[Recorded data]
[Start of Attachment]

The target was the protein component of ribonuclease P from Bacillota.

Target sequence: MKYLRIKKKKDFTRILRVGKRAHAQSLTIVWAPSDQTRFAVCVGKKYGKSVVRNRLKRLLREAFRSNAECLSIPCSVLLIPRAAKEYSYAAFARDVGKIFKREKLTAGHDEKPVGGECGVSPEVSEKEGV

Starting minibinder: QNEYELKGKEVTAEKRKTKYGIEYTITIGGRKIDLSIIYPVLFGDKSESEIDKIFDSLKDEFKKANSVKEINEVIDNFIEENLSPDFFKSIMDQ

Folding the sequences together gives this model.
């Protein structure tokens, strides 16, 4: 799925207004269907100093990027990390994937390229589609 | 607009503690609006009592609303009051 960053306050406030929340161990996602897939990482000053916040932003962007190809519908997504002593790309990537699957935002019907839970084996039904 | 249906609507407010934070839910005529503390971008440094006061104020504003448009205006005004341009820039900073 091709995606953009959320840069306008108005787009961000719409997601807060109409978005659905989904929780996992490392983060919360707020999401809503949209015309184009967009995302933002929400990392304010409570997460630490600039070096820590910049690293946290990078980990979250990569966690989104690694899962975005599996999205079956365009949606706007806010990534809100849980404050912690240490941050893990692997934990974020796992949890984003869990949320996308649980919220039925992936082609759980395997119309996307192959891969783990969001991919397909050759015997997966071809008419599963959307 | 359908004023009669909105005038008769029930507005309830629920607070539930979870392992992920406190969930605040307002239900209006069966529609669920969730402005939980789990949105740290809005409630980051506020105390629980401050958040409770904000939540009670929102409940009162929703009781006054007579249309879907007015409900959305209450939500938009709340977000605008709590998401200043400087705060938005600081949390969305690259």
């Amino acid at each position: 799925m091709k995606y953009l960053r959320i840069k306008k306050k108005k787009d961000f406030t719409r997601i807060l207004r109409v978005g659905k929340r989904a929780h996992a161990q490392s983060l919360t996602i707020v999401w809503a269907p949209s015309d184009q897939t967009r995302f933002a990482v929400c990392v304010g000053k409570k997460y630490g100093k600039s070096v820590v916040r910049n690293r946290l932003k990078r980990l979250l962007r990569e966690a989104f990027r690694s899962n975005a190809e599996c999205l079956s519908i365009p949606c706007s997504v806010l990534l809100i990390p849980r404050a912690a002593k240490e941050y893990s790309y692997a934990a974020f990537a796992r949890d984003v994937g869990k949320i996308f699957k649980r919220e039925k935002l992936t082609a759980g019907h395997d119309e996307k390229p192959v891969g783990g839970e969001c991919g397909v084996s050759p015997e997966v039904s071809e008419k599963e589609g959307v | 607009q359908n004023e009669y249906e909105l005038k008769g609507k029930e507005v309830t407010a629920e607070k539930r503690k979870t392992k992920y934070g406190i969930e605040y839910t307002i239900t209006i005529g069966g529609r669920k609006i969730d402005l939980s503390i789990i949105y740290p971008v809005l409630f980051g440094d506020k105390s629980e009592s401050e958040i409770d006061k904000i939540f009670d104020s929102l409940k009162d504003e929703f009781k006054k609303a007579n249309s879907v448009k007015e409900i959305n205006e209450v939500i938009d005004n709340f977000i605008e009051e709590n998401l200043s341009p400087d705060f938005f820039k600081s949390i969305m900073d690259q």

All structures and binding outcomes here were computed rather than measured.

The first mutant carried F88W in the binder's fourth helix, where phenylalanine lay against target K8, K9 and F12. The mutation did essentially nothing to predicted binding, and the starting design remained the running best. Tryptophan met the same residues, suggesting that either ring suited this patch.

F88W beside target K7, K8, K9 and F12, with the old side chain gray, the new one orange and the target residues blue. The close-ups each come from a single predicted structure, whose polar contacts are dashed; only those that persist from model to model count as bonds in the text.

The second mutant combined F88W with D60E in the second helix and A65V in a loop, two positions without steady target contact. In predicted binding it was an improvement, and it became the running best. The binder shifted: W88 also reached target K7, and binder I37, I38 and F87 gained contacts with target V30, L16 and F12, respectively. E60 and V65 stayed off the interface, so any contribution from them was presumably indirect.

[End of Attachment]
[Start of Attachment]

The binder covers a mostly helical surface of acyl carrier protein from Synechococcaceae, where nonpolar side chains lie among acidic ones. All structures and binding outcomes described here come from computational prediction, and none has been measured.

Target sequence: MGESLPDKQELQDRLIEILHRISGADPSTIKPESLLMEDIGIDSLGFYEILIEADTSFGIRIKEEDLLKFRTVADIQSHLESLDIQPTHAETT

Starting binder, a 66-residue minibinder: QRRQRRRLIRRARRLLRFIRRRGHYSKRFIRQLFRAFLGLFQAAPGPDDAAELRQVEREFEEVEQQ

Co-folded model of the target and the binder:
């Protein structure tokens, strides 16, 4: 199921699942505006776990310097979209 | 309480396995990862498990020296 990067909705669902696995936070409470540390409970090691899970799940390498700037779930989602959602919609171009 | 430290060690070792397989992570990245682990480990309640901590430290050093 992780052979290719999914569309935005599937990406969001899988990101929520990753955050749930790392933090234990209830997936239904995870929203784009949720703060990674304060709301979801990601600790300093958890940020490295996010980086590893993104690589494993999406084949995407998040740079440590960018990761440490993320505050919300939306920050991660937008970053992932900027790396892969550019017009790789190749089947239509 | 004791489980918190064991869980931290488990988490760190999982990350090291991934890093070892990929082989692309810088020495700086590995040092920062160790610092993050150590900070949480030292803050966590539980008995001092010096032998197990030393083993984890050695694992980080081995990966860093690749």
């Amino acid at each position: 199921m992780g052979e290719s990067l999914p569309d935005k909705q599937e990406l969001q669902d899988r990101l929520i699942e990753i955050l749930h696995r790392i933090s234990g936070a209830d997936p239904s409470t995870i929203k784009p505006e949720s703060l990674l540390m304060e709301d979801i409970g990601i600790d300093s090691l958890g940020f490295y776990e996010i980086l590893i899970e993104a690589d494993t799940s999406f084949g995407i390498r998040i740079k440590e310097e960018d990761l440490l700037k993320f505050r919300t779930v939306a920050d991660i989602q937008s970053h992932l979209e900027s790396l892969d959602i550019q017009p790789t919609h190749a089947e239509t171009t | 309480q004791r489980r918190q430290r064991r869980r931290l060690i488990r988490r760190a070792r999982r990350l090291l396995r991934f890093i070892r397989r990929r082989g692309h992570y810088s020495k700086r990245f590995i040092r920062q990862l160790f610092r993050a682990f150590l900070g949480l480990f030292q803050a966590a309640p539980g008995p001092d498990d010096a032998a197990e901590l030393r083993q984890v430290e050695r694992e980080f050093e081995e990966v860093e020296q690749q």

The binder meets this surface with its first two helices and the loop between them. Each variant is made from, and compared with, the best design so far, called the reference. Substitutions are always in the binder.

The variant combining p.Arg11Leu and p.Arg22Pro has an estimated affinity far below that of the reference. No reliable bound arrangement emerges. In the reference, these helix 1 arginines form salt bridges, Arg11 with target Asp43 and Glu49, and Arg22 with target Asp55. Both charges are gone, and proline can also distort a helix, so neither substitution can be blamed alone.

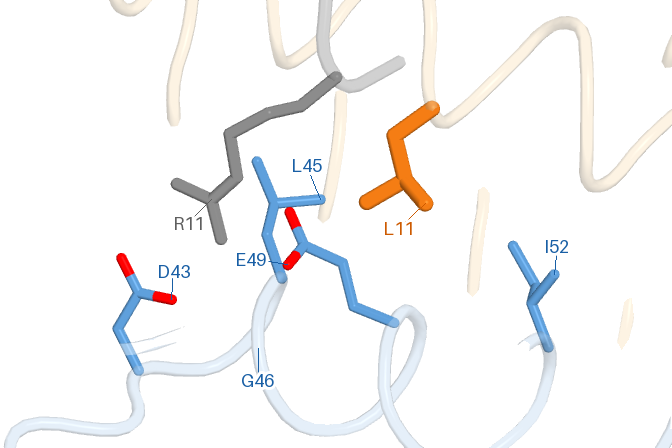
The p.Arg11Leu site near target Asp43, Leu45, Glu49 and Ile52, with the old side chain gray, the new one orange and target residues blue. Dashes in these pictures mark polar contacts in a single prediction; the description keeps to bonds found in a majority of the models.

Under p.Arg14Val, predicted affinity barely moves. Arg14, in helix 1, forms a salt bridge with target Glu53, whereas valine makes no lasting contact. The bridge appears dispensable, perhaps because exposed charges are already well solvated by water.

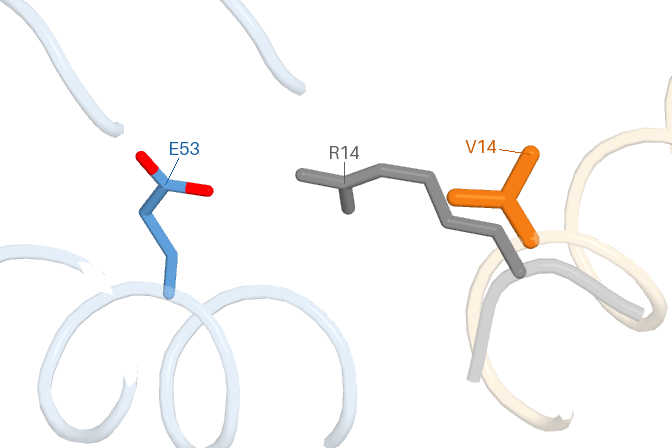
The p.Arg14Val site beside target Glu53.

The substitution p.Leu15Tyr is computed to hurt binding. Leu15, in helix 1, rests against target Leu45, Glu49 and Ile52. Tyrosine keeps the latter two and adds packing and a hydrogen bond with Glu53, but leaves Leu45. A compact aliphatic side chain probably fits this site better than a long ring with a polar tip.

[End of Attachment]

• _Exercise goal_
Wherever the string "minibinder" appears in the data above, copy the line it sits in.

• _Written reply_
Starting minibinder: QNEYELKGKEVTAEKRKTKYGIEYTITIGGRKIDLSIIYPVLFGDKSESEIDKIFDSLKDEFKKANSVKEINEVIDNFIEENLSPDFFKSIMDQ
Starting binder, a 66-residue minibinder: QRRQRRRLIRRARRLLRFIRRRGHYSKRFIRQLFRAFLGLFQAAPGPDDAAELRQVEREFEEVEQQ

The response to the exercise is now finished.